One thing that is clear is that there is growth in computer science, mainly in Systems and Informatics in the past couple years. It looks like these 51 universities have been hiring about 100 professors per year (although this includes transfers). I would love to see the trends more clearly but we are missing join years for many professors; this information is sometimes quite difficult to find.
Now which universities have been doing the hiring? Here are the number of computer science professor hires a university has made in the last 7 years, and what percentage of their professors are recent hires.
It should be expected that larger computer science programs top the list and between 20-42% of their professors are recent hires.
Do universities hire their own Ph.D. students? Some computer science departments engage in the practice of "self-hires" frequently, in fact 39% of the professors at MIT received their degree there. Of course, the data here doesn't differentiate from those who become professors right after receiving their Ph.D., and those who left to other institutions and returned later.
It is possible to become a Computer Science Professor without a Doctorate degree. But 99.72% of professors in the data have a Ph.D., so you may be at a slight disadvantage if your highest degree is a Masters. The data provides us a look into what universities a professor received their education. Where did they get their bachelors and doctorate degrees? If a graduate from a university is listed in spreadsheet, I call it a "placement".
The below table shows universities whose doctoral graduates make up at least 1% of professors on the list. Over 20% of professors received their Ph.D. from MIT or Berkeley, while more than half of professors received their Ph.D. from the 10 universities. Note how closely the ranking of total placements from the Ph.D. granting institution matches the US News Computer Science Rankings.

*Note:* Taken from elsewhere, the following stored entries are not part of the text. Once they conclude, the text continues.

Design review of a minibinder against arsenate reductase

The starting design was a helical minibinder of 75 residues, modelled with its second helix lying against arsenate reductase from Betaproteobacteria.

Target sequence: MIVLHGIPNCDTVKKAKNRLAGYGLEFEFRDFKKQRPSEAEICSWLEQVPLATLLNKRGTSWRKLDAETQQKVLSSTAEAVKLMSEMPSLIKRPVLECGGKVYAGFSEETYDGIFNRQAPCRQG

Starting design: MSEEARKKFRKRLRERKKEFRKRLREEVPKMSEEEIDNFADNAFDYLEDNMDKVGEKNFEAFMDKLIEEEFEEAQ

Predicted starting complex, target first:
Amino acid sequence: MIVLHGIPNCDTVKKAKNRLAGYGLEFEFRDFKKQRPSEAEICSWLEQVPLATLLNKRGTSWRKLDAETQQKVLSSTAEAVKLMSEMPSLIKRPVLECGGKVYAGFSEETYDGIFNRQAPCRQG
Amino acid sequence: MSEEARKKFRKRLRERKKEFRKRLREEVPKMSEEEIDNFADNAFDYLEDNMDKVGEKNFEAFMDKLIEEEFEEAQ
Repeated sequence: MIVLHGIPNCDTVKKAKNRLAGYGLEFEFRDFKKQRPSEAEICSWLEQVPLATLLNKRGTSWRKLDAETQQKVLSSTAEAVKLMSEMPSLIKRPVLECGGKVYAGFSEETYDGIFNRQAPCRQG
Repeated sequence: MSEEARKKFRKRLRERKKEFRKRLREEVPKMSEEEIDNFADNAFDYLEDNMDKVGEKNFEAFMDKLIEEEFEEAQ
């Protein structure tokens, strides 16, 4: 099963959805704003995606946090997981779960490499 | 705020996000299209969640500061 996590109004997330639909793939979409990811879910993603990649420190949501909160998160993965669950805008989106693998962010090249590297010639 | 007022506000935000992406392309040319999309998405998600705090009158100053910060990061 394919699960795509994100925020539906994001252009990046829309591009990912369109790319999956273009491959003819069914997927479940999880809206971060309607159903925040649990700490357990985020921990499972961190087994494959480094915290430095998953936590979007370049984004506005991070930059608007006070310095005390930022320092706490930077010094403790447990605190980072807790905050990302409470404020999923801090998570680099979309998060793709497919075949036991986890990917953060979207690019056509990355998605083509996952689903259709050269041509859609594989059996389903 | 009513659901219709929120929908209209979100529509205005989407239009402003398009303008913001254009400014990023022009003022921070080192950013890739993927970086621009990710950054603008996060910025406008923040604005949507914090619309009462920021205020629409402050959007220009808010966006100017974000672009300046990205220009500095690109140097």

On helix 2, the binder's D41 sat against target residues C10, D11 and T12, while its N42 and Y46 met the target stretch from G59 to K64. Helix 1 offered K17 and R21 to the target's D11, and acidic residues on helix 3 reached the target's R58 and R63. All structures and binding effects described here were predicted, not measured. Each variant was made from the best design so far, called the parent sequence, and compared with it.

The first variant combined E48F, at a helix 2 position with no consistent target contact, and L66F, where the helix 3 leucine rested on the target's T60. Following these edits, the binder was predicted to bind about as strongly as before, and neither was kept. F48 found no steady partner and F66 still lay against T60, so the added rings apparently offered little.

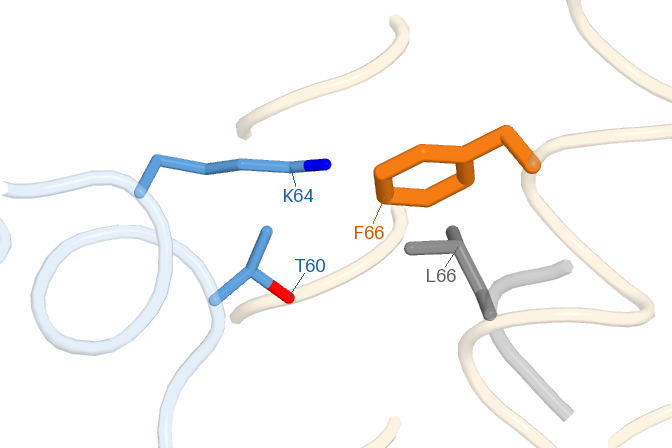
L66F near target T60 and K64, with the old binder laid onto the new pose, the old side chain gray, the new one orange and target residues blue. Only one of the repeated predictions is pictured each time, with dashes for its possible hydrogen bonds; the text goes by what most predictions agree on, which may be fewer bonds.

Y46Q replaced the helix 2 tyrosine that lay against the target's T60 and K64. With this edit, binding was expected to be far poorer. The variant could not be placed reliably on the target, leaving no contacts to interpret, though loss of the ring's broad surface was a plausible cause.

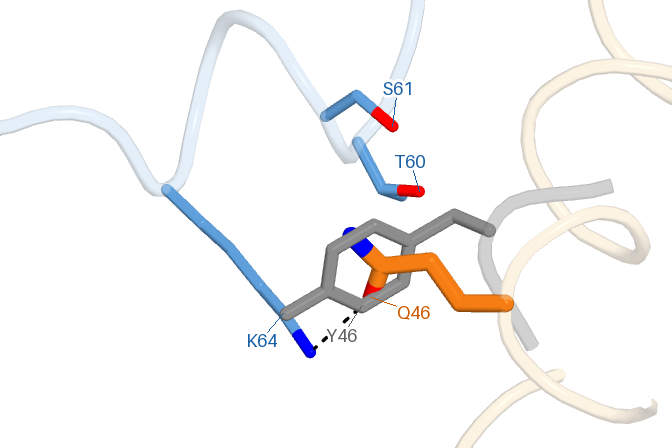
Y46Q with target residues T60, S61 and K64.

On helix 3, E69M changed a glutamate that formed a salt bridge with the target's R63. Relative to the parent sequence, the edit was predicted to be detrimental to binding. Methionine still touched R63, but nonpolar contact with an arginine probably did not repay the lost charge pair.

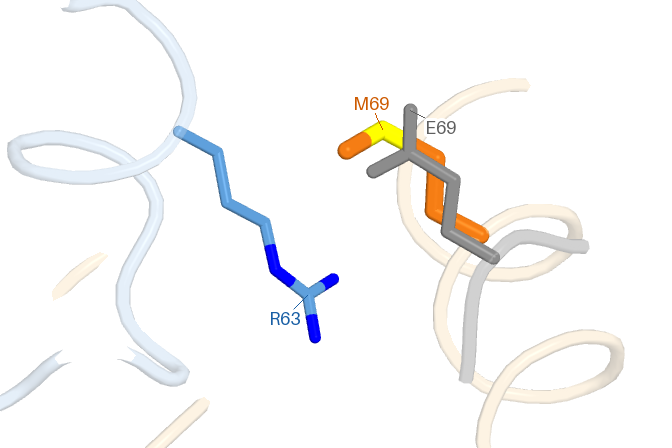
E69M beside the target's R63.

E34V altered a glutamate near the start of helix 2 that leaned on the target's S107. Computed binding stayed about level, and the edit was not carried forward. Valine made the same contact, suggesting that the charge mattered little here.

However, it's obvious that some departments are smaller and thus tend to graduate fewer doctoral students. The fourth column (placement ratio) shows the number of Ph.D. students that go on to become a professor normalized by the size of the department. In other words, the average number of a professor's Ph.D. graduates who become professors.
For bachelors degrees our data is less complete, but for the professors who we have data, here is where they completed their undergraduate education:
It's no surprise that there is more diversity in undergraduate institutions than in Ph.D. programs. In fact, there are several institutions in India (IITs) and one from China (Tsinghua University) whose graduates successfully become a professor in the United States.
An aside: should you stay or should you go? Students are sometimes discouraged from obtaining their bachelors and doctorate degrees from the same institution because it may limit a students' diversity of experiences, but the data shows that many still end up as professors: 230 (13.6%) stay at the university for both degrees, while 1,456 (86.4%) leave elsewhere for their Ph.D. The practice of staying occurs most commonly at MIT.
Please understand that much of the data is generated by anonymous crowd workers, and is inaccurate and incomplete. Only the columns "name", "university", "subfield", "rank", and "doctorate" are complete for all professors. we are aware of these problems and you may help us improve the data by tagging comments on the spreadsheet cells (we have addressed hundreds of errors already).
We would love to add more universities, more columns in the data, include other faculty like research professors, but simply do not have the time and resources. So if you would like to see those in the data and have spare time, we would be thrilled to receive your contribution.
These figures were generated from data from the spreadsheet that was recent as of May 24, 2014.